Practice portion control – don’t deprive yourself; thrive on moderation. In theory, it’s great to want to overhaul your diet in the New Year, but it’s not always possible (or practical) to maintain. So rather than completely abandoning ship at the first bite of junk food or sip of happy hour drinks, think in terms of finding a healthy balance with occasional indulgences – and give yourself a break.
Whether you’re trying to lose weight or simply maintain a healthy one, remember that it’s not necessarily all about the type of foods you eat (although nutrient-packed ones will make you feel better both physically and emotionally), but how many calories you consume. Some simple strategies for putting this in action include downsizing dishes, dividing up a meal before eating when out to dinner, pre-portioning tempting treats and being aware of mindless munching.

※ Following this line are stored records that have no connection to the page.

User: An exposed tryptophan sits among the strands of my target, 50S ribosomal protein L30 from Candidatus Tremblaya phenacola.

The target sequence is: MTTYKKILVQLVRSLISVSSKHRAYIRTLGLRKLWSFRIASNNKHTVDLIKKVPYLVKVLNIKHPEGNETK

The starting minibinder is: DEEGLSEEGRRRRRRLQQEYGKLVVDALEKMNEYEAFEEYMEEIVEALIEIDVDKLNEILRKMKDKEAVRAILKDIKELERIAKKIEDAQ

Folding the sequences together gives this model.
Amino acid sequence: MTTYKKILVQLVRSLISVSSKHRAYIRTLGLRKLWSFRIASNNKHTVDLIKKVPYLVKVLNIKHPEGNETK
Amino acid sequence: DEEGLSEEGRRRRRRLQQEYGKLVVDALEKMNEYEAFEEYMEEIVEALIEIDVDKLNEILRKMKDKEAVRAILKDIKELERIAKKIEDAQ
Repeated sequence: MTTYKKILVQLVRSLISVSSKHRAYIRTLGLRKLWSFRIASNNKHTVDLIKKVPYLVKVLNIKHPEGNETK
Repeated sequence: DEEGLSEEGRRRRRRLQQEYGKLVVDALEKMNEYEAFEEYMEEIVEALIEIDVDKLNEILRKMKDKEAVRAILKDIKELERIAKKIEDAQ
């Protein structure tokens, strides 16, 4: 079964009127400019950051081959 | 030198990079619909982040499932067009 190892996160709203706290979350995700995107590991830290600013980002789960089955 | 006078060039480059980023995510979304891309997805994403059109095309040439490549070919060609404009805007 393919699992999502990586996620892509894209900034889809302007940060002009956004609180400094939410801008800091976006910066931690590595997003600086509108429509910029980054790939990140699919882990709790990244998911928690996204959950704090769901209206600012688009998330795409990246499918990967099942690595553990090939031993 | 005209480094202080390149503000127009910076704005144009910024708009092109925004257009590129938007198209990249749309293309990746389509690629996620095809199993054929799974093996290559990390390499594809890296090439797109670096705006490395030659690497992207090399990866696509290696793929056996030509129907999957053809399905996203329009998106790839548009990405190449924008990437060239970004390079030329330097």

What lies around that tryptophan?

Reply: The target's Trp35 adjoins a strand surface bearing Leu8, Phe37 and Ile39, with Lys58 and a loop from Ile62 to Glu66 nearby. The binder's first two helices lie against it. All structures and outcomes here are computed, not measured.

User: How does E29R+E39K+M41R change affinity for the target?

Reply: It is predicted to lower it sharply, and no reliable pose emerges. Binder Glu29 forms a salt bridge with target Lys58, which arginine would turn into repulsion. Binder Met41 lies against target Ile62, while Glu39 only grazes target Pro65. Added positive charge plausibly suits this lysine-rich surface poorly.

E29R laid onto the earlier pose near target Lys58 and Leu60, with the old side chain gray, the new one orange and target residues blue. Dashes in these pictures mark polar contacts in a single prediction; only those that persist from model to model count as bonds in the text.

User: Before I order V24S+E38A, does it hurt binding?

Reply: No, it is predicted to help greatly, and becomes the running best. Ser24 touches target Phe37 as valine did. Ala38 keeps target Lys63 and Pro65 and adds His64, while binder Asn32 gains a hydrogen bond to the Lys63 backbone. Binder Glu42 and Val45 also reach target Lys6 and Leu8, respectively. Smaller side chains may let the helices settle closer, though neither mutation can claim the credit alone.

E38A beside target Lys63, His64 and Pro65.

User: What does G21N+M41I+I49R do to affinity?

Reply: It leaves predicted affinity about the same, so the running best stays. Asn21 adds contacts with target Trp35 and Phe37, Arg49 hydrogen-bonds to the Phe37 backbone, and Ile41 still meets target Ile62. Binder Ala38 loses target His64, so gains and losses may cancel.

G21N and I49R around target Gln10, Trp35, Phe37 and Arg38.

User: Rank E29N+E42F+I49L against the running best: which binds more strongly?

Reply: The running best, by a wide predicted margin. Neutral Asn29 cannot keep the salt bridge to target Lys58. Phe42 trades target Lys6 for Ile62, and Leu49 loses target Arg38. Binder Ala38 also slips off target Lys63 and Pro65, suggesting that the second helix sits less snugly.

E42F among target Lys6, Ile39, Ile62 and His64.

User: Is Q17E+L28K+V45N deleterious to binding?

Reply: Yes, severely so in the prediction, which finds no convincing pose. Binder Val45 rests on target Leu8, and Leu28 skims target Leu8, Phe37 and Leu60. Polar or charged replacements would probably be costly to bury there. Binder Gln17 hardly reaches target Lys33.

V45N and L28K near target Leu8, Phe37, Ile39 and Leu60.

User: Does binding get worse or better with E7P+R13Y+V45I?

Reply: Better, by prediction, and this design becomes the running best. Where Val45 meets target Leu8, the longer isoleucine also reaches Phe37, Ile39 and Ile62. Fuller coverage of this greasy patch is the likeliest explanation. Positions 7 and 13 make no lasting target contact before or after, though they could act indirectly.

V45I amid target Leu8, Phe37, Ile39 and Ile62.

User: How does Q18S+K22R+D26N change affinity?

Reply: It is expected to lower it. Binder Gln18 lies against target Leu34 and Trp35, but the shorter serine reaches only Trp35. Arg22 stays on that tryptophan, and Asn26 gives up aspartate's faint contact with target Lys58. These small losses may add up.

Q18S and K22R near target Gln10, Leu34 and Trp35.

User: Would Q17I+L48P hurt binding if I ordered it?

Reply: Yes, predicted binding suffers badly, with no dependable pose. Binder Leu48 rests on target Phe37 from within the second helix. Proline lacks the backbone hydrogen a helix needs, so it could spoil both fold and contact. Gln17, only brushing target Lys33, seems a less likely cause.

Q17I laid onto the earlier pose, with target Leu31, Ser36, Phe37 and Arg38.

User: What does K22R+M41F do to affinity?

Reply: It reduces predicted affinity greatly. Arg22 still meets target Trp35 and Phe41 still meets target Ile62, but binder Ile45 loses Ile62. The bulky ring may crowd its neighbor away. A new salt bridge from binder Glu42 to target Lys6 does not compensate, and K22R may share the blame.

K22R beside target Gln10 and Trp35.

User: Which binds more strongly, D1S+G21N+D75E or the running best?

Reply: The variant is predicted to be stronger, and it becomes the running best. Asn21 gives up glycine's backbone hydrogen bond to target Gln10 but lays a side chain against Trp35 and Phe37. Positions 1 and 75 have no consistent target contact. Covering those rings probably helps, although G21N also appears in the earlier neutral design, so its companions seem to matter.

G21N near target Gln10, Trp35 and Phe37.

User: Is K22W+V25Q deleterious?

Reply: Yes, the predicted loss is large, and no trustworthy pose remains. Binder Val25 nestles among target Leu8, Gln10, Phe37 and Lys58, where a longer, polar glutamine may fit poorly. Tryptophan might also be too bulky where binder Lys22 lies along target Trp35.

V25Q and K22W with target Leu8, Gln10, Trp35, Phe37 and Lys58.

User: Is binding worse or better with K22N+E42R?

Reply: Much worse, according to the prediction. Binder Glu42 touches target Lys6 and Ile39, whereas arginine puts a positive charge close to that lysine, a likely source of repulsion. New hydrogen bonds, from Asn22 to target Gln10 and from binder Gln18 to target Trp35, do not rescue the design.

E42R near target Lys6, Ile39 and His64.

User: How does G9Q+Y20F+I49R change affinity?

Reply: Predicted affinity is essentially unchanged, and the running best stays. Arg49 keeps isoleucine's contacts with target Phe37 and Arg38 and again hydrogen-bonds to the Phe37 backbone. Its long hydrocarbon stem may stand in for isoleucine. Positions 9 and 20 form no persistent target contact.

Make sleep a priority – don’t dismiss slumber as a luxury. According to the CDC, one survey found that nearly 30 percent of adults sleep six or fewer hours each night despite the need for at least seven to nine hours per night. What that means is that a lot of us are sleep-deprived, which is an important (but often overlooked) piece of the health puzzle.

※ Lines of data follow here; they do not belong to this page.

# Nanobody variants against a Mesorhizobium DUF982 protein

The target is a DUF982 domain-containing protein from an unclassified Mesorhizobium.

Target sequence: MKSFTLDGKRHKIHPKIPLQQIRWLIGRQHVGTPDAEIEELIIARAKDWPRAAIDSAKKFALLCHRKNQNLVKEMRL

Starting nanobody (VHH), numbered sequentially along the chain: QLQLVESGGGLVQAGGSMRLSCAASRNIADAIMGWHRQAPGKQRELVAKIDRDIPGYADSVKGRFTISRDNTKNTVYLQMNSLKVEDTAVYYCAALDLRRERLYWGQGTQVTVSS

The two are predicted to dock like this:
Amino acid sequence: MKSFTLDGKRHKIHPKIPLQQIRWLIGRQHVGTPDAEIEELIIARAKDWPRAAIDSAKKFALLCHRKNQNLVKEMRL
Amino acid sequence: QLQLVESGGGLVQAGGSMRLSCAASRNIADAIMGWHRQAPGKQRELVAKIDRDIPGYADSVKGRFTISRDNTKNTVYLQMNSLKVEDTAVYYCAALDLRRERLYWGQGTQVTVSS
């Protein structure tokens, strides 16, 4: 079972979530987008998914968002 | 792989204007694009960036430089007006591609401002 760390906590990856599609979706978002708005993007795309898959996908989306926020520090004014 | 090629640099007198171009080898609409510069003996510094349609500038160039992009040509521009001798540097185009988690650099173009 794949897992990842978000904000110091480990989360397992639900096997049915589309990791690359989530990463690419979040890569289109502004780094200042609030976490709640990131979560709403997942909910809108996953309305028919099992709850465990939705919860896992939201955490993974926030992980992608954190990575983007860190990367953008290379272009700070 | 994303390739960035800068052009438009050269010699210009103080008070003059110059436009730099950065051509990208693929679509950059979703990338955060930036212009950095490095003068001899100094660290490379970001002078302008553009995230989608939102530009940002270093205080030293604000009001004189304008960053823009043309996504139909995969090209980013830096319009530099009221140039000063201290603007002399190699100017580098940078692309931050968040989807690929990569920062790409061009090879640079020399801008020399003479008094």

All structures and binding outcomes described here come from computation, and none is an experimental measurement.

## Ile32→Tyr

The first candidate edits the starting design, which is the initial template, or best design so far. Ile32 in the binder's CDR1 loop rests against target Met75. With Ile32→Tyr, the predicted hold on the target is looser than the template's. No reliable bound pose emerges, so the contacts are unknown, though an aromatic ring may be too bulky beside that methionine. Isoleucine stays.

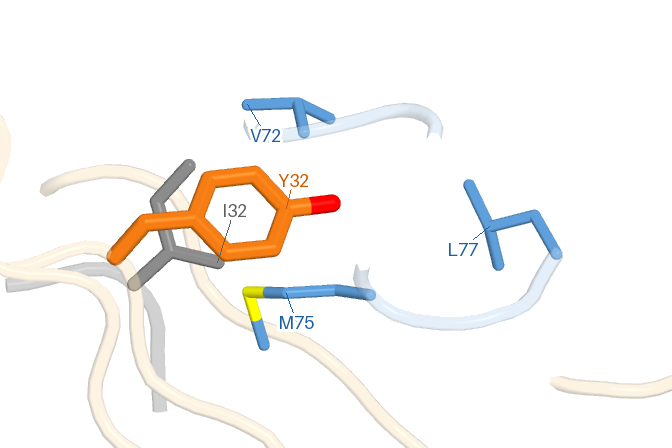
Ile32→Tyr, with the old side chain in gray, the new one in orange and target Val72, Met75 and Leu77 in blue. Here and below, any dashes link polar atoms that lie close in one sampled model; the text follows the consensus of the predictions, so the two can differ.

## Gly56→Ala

Restful sleep is essential for a fully-functioning mind and body; skimping on sleep has been linked to serious health problems, including memory impairment, decreased alertness, high blood pressure, stroke and obesity. So set yourself up for a successful snooze by avoiding caffeine, alcohol and sugary snacks before bed, sticking to a fairly regular schedule, creating a relaxing bedtime ritual and making the environment conducive to rest by lowering temperatures and shutting out light.

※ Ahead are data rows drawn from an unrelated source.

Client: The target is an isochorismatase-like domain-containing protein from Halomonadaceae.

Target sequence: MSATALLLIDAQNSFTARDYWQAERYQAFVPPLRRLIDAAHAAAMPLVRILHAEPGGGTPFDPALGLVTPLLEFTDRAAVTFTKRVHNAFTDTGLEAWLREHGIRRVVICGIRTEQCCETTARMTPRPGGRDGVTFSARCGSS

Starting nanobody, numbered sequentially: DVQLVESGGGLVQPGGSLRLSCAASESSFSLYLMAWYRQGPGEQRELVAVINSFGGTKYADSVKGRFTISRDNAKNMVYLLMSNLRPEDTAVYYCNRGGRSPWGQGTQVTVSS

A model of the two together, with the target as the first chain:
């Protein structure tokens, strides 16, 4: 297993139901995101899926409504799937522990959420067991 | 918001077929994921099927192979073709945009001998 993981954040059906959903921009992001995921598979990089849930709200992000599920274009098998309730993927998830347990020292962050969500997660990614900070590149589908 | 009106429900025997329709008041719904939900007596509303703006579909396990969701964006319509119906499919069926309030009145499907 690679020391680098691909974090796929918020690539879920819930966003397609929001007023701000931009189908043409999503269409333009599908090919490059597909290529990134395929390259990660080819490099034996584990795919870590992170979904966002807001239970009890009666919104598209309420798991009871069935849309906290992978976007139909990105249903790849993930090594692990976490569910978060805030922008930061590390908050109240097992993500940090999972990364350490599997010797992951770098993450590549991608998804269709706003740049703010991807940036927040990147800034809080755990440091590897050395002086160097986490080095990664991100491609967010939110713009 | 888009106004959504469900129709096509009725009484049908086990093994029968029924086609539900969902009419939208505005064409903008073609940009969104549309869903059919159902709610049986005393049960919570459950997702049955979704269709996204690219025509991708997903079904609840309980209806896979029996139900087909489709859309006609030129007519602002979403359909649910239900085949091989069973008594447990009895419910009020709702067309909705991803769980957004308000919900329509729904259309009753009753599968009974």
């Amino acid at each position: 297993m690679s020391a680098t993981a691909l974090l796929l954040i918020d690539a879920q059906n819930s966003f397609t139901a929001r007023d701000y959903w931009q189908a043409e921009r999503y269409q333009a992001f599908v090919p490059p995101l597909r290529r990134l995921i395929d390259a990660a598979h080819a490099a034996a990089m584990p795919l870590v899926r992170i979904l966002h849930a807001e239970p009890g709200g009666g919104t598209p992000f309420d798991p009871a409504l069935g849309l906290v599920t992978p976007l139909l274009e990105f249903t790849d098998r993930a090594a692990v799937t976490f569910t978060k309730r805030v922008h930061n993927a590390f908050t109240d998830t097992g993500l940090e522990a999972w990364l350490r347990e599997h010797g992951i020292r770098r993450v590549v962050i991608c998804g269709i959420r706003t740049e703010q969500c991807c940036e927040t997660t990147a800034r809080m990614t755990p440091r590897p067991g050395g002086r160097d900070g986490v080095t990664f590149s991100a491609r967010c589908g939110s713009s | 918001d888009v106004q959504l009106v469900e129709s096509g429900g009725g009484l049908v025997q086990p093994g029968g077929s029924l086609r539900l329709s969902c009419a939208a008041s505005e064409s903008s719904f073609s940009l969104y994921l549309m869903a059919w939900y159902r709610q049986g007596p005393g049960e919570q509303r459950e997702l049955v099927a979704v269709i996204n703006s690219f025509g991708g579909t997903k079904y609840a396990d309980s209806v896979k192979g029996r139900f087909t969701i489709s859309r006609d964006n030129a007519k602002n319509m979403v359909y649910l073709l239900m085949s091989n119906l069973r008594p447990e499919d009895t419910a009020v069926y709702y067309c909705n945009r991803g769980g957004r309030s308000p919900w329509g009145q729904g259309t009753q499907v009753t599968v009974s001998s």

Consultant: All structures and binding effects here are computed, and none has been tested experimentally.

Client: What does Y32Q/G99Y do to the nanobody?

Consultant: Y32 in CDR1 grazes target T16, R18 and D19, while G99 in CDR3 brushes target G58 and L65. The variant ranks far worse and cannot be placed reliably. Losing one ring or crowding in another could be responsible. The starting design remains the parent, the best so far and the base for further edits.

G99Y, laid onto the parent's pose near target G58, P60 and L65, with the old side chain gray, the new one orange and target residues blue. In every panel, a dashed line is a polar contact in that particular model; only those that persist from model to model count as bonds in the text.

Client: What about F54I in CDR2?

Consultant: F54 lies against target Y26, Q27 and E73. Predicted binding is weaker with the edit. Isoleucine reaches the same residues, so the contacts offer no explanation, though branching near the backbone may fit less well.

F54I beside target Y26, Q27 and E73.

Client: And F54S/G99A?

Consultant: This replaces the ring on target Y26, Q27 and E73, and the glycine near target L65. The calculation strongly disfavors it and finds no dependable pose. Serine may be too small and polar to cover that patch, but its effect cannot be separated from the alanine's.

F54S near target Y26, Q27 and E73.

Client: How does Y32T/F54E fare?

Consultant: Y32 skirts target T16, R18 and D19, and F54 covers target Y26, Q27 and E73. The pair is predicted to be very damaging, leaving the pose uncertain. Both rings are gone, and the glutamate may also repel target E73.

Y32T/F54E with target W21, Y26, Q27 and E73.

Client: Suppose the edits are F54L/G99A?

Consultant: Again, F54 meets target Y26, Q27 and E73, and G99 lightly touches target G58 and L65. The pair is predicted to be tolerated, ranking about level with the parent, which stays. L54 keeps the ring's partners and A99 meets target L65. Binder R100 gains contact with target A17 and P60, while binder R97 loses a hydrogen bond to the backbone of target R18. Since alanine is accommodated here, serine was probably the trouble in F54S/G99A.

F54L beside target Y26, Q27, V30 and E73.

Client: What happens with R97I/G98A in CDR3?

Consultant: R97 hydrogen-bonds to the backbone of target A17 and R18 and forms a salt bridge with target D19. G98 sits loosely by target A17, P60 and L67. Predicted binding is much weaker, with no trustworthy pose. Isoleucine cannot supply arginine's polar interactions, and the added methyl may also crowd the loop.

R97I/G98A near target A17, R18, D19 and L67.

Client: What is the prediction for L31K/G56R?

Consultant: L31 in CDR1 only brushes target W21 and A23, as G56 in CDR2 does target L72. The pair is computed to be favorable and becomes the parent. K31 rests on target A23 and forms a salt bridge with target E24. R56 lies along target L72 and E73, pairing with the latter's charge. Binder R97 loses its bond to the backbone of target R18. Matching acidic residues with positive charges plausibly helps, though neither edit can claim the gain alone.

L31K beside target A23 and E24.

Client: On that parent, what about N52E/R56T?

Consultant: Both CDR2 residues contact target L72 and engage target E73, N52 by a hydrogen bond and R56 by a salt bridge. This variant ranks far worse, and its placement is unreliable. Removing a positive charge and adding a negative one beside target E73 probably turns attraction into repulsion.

Commit to moving more – aim for an active lifestyle rather than a short-term spurt. Skip the “all-or-nothing” mentality and don’t limit yourself to the gym or get discouraged if you can’t achieve desired weight loss or muscle tone in a certain time frame.
The trick is to step outside of the mindset that exercise has to be done a certain way, at a certain place, at a certain time and for a certain period. Yes, the ideal combination of activity includes aerobic exercise, weight-training and stretching, but there are plenty of opportunities to achieve all three by participating in everyday and recreational activities.
Start by trying to inject each day with more activity (adults should aim for 30-60 minutes daily). Squeeze in exercise by walking at lunch, taking the stairs instead of the elevator, choosing a spot at the far end of the parking lot and simply moving more at home, whether it’s doing your own yard work, washing the car by hand or shoveling snow. The most rewarding part of a regular fitness routine is the difference it makes in the rest of your life: Small changes really do add up, and soon you’ll notice an improvement in how you feel as you go about your day.
Use those vacation days – recharge your battery regularly to increase productivity. Did you know that the U.S. is one of the most vacation-deprived countries in the world? According to Expedia.com's 2011 Vacation Deprivation Study, the average American leaves three vacation days unused at the end of the year.
"The impact that taking a vacation has on one's mental health is profound," Francine Lederer, a clinical psychologist in Los Angeles who specializes in stress and relationship management, told U.S.News. "Most people have better life perspective and are more motivated to achieve their goals after a vacation, even if it is a 24-hour time-out."
The most common excuse for skipping those extra days was scheduling, the survey revealed, so now’s the time to plan how you're going to spend your 2013 allotment. Take the time off in advance, which will allow you to not only schedule it for a slow period, but also leave enough time for you to get work done before you leave so you can completely unplug while off the clock.